星医会 東海大学医学部同窓会
 
 会報(第44号)
 〜平成23年3月1日発行〜


巻頭言

“こだわり”を持つこと
星医会理事 島田 英雄(4期生)

 今回、第44号の巻頭言を書かせていただくことになりました。4期生で東海大学付属、大磯病院の外科に勤務しております。星医会の評議員に推薦いただき平成21年から理事に任命され、早3年目を迎えることになります。
 さて、星医会の皆様は“こだわり”についてどのようにお考えでしょうか。“こだわり”にはどうも良い意味合いと、そうでない意味合いがあるようです。

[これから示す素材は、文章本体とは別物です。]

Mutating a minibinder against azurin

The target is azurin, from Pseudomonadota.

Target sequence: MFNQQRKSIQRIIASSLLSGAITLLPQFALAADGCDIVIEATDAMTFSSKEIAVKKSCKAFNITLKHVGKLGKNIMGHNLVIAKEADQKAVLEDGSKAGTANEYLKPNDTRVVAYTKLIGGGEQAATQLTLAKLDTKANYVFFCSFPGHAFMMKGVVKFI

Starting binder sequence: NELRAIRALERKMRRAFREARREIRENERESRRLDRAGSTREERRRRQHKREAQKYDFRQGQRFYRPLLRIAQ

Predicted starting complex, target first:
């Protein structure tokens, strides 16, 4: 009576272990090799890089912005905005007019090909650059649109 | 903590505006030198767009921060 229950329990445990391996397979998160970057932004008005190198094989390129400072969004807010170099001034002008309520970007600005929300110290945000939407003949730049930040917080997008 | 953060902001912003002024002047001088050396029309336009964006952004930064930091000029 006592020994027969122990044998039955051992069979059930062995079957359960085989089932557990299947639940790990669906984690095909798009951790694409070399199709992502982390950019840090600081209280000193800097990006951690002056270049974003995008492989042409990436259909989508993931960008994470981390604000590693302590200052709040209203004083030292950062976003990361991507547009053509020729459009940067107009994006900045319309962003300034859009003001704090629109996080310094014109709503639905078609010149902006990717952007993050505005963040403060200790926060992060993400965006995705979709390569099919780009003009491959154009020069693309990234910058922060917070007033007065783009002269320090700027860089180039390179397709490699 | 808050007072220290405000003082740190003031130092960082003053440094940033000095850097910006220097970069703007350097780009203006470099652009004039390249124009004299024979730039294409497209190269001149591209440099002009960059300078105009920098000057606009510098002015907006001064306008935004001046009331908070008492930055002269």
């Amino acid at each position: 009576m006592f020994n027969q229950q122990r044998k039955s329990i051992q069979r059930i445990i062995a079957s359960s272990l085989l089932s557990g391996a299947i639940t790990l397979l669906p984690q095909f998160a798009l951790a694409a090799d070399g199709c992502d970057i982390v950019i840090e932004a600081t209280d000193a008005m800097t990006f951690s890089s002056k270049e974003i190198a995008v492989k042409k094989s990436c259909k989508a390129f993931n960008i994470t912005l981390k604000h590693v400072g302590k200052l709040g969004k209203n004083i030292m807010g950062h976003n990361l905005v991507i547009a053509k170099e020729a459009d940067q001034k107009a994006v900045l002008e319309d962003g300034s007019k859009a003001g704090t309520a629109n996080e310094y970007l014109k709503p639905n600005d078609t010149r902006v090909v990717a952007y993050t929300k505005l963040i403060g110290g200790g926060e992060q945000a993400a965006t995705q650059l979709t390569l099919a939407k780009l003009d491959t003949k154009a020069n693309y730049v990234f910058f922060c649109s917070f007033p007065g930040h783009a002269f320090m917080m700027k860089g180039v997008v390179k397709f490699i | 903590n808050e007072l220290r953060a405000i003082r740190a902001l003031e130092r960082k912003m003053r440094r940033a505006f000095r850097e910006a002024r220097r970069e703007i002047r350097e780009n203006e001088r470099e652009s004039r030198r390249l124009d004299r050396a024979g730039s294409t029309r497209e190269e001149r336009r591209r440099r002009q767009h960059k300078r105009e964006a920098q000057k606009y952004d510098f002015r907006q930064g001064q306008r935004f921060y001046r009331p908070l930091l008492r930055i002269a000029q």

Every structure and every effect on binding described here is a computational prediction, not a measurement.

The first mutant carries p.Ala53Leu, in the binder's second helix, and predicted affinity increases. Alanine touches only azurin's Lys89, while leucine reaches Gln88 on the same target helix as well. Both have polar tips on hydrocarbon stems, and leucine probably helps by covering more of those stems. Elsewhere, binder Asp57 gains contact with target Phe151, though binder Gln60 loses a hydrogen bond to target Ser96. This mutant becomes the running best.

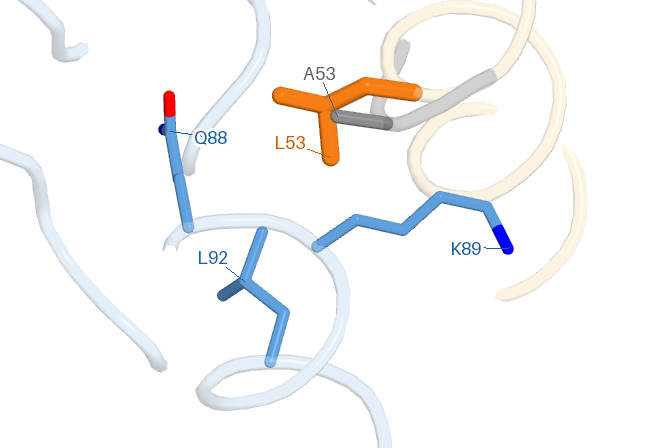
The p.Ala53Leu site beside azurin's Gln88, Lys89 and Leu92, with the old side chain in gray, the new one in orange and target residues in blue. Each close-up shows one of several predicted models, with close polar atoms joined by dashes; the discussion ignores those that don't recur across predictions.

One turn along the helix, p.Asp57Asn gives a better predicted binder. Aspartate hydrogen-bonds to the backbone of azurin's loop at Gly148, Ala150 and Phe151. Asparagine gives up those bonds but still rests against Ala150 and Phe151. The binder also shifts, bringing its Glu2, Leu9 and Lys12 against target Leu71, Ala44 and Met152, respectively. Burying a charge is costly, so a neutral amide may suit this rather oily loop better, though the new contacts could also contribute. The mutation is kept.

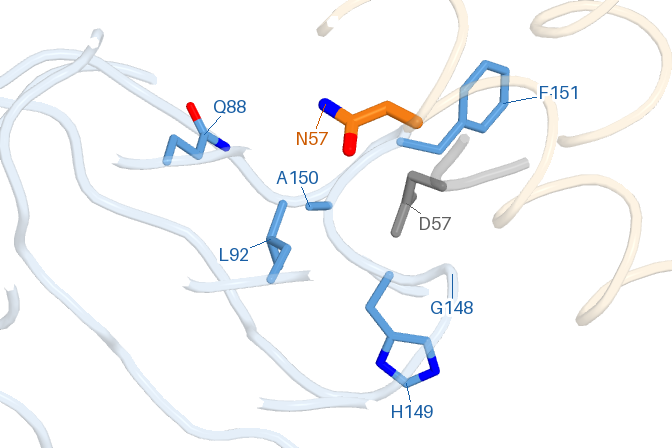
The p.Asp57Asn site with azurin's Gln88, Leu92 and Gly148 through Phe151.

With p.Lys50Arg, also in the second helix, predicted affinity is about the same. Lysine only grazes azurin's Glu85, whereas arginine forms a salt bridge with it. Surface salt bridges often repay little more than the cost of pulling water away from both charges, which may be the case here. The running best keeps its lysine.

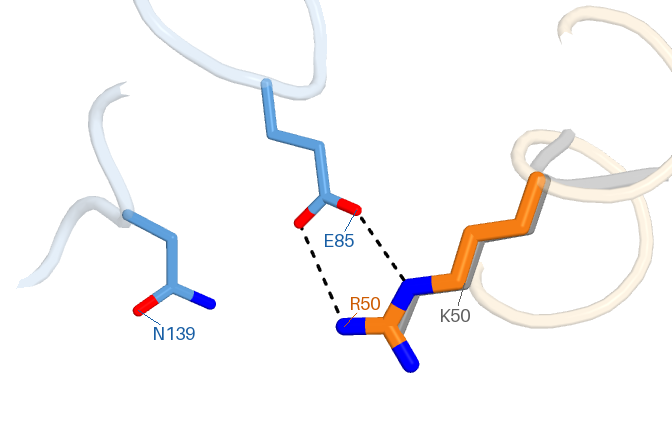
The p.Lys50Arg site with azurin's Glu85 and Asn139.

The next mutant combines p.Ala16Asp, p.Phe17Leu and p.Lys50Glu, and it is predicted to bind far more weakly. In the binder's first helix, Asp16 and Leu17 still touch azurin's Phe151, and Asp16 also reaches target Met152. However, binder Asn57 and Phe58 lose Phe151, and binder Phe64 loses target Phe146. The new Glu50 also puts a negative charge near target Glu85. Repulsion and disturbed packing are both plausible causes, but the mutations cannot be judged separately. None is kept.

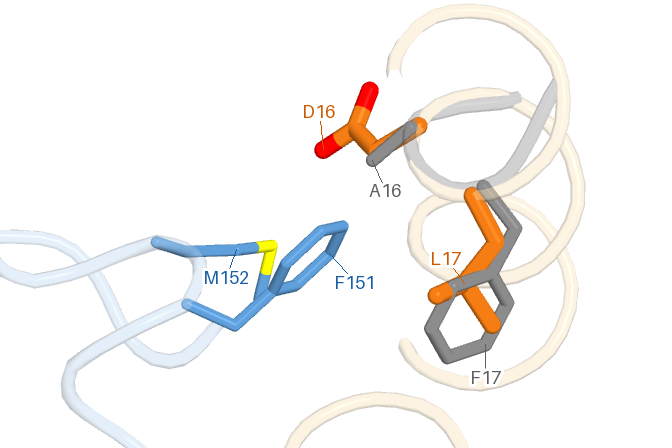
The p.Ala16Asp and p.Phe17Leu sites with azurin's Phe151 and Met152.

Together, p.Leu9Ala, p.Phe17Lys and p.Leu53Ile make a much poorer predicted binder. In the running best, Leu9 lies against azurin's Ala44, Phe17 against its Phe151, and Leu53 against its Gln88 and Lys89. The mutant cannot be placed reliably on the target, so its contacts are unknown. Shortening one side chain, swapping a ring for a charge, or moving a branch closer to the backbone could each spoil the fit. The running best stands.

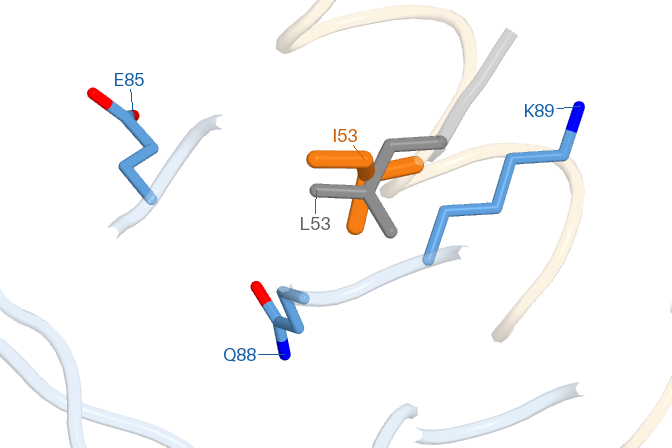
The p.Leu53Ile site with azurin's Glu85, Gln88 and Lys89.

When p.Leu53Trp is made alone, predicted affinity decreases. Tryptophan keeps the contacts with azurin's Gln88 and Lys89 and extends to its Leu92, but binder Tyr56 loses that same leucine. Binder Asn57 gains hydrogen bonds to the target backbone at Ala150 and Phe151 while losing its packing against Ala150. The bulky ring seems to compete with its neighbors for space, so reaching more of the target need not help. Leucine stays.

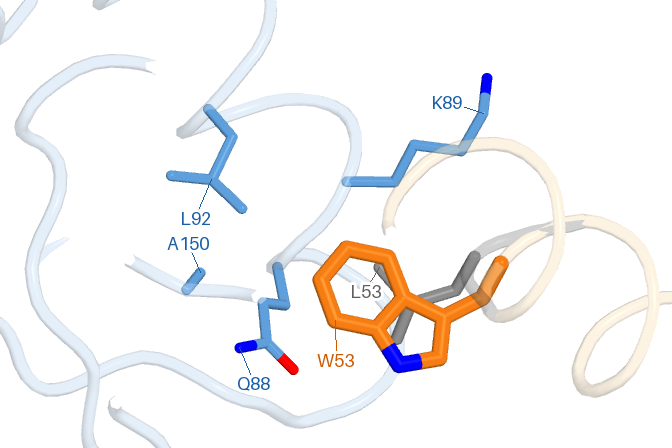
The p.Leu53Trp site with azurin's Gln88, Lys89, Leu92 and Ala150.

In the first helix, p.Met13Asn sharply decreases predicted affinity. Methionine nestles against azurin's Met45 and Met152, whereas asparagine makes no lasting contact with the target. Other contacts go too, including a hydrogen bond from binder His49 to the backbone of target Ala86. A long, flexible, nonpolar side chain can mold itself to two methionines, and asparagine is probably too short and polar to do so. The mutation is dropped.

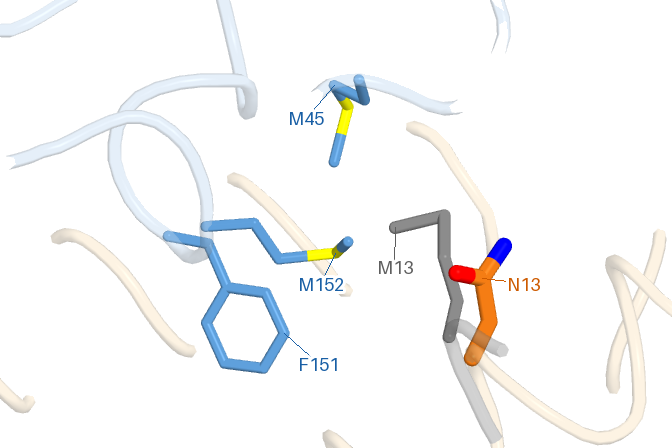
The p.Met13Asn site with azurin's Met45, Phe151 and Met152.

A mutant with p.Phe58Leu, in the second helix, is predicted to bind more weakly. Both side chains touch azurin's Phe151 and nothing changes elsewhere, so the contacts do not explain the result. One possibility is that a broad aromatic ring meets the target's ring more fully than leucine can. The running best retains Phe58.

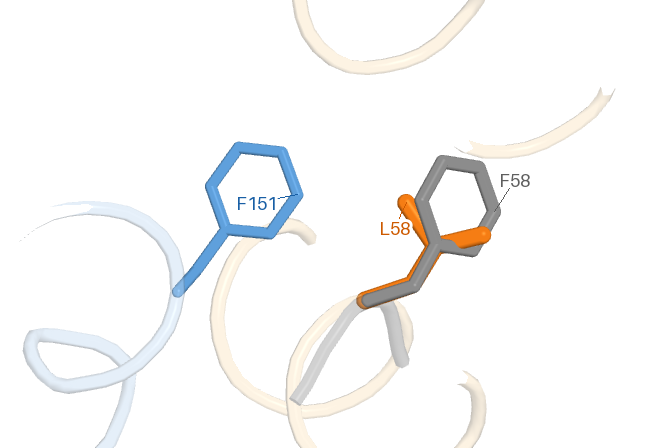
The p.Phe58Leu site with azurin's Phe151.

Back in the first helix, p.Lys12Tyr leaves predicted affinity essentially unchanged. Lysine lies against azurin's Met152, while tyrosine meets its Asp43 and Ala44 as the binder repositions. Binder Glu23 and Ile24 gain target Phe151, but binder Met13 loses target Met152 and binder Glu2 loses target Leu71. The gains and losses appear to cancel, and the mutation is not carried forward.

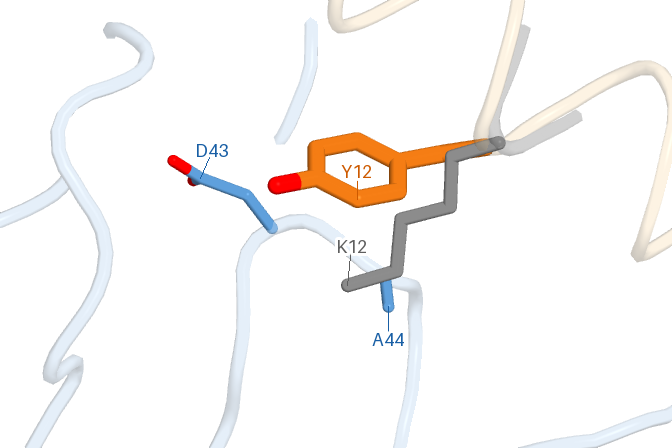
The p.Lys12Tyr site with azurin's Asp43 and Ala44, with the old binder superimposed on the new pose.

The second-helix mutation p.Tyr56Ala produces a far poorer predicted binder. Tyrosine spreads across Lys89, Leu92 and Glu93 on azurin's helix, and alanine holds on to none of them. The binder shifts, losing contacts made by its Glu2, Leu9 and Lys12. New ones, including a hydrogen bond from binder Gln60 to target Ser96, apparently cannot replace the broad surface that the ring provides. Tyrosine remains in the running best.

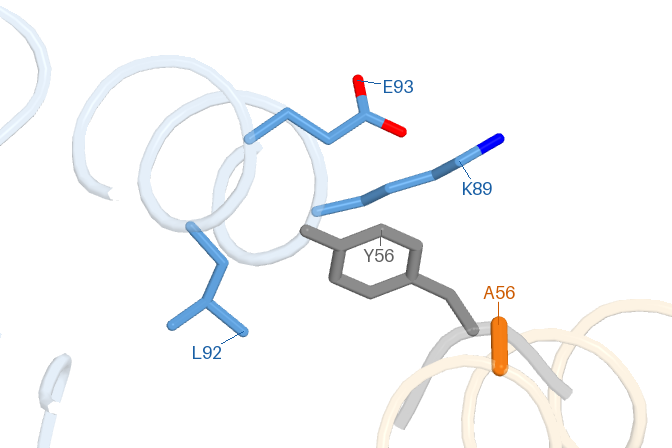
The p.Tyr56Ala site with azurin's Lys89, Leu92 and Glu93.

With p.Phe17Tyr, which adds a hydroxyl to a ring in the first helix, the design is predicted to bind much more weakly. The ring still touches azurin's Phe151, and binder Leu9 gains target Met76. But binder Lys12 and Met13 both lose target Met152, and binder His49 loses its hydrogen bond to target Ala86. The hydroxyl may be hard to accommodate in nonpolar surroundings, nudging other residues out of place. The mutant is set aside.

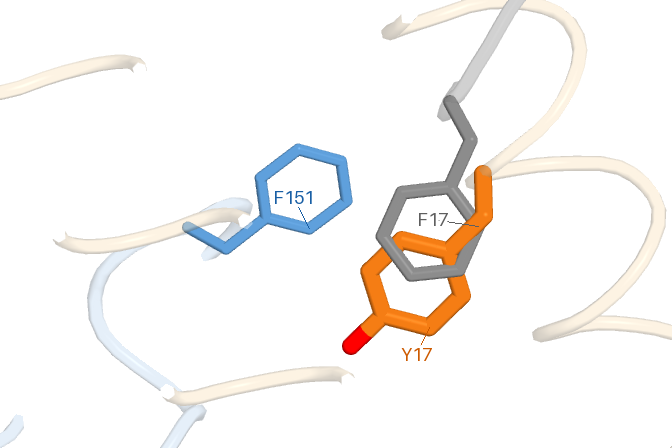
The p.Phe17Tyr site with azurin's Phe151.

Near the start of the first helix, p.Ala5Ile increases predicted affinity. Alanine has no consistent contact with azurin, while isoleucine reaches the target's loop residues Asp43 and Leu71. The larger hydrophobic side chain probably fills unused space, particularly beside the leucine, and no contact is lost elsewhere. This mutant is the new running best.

些細なことにこだわり、思い悩むのは良くありません。しかし、こだわりを持ち信念を貫くことは良いことでしょう。自分の仕事や生活に“こだわり”がなくなってしまったら、それは恐ろしいことだと思います。仕事や私生活でも無責任となり、達成感や充実感なく向上も期待できないでしょう。
 私には仕事と私生活において各々“食”についての”こだわり”があります。
一つ目の食は、東海大学での食道疾患に関する診療、教育、研究です。昨年、ご逝去された三富利夫教授のもと、また、現在、八王子病院の総病院長をされている幕内博康教授のもと20年以上、あらゆる食道疾患の診断、治療について勉強をさせていただくことができました。食道は、その名の通り口腔から胃までの食物の通り道です。単純な臓器にみえますが、食道癌の診断と治療には、未開拓地が沢山あります。食道癌の診断から治療は一貫してあるべきと指導されてきました。診断の結果から個々の症例に対し、どのような治療法が最も適しているか選択しなくてなりません。
 昨今、多く疾患に対する治療ガイドラインなるものが出されています。しかし、これらガイドラインに従えば、意図も簡単に最適な治療指針を選択できる分けではありません。実臨床では、症例により併存疾患やリスク、また家庭環境や社会的な状況も大きく異なります。これらも治療方針の決定には欠かせない大切な要因です。画一的に物事を決めると誤りが生じます。自分の両親や家族にも受けさせたい治療かどうかを振り返る必要があります。ガイドラインなる物を盲信し、盲従することのないようにしなくてはなりません。人生のガイドラインなるものは存在するのでしょうか。きっと両親や先輩や後輩、友人など自分を取り巻く多くの人々から影響をうけ、各自が作成し、より良く改定されることが期待されます。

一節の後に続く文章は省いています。